We looked at the past decade for the S&P to see if any rally died on its first trip down to its 26 or 50 day average; once the S&P U-turned on the initial wave of selling. That happened in July of 2004, and we wouldn’t even call it an ongoing rally. It was more of a charge up after a selloff, short covering perhaps?
Now we know that every significant advance has rebounded fairly quickly. It’s time to turn our attention to possible entry points for new money. For the three most popular indexes, the Dow, NASDAQ, and S&P closed Tuesday on preliminary support levels. If stocks get off to a strong start today and recover some losses, the index might be as low as they are going to go in the near-term.

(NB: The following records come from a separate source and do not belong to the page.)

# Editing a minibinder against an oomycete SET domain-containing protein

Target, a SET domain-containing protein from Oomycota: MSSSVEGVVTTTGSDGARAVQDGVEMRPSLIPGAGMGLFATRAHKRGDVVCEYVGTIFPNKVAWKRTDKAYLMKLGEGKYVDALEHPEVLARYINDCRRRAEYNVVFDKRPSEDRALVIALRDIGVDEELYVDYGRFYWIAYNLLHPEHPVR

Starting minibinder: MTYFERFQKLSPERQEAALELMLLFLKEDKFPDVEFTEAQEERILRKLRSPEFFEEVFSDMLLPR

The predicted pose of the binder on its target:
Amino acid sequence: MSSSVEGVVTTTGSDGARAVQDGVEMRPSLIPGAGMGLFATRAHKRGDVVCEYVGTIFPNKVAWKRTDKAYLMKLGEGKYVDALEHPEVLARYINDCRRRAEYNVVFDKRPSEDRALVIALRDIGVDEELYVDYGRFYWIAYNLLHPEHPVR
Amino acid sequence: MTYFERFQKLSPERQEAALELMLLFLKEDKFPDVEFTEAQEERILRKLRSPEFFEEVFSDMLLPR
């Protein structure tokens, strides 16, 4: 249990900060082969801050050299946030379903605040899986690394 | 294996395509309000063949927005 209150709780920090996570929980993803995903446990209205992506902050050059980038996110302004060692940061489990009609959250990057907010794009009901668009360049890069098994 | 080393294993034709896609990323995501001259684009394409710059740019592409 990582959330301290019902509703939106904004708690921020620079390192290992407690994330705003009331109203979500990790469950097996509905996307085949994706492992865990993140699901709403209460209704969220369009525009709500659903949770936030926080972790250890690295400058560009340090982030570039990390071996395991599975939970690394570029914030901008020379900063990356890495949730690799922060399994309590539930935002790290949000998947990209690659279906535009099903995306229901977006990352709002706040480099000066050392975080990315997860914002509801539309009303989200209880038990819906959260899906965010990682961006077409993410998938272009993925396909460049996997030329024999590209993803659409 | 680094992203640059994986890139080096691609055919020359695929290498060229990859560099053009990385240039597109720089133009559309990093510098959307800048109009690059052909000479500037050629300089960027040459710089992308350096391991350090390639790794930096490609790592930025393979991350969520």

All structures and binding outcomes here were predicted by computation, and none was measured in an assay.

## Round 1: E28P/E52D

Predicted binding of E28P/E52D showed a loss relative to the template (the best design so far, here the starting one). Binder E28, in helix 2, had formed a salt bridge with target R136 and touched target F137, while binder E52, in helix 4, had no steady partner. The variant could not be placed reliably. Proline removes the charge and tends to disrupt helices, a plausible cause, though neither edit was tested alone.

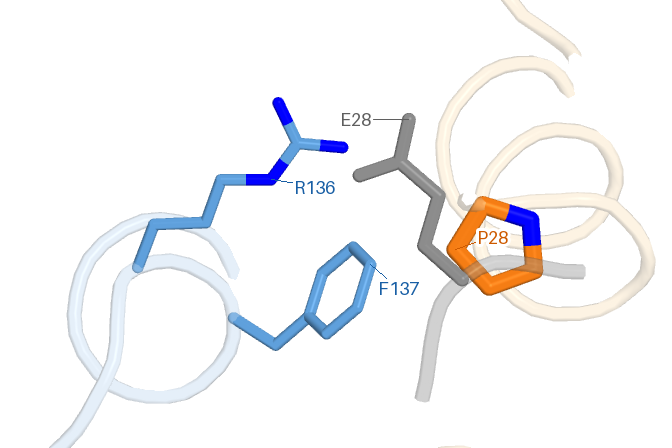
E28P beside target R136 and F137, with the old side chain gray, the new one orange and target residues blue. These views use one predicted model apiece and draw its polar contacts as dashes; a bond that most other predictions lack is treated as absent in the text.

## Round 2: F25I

If we close red today, then TEN believes the 50-day averages will probably be the firewall. For the Dow, the number is 12,678, the NASDAQ 2819 (that would be painful), and 1,321 for the S&P 500.
Top Equity’s strategy is to see how the indexes respond today. A healthy start and initiating half positions might prove to be rewarding. We would sit on the other half just in case Wall Street throws a head fake and heads to the 50-day average. Close red today and you’ll likely have a chance to buy near the 50 day line.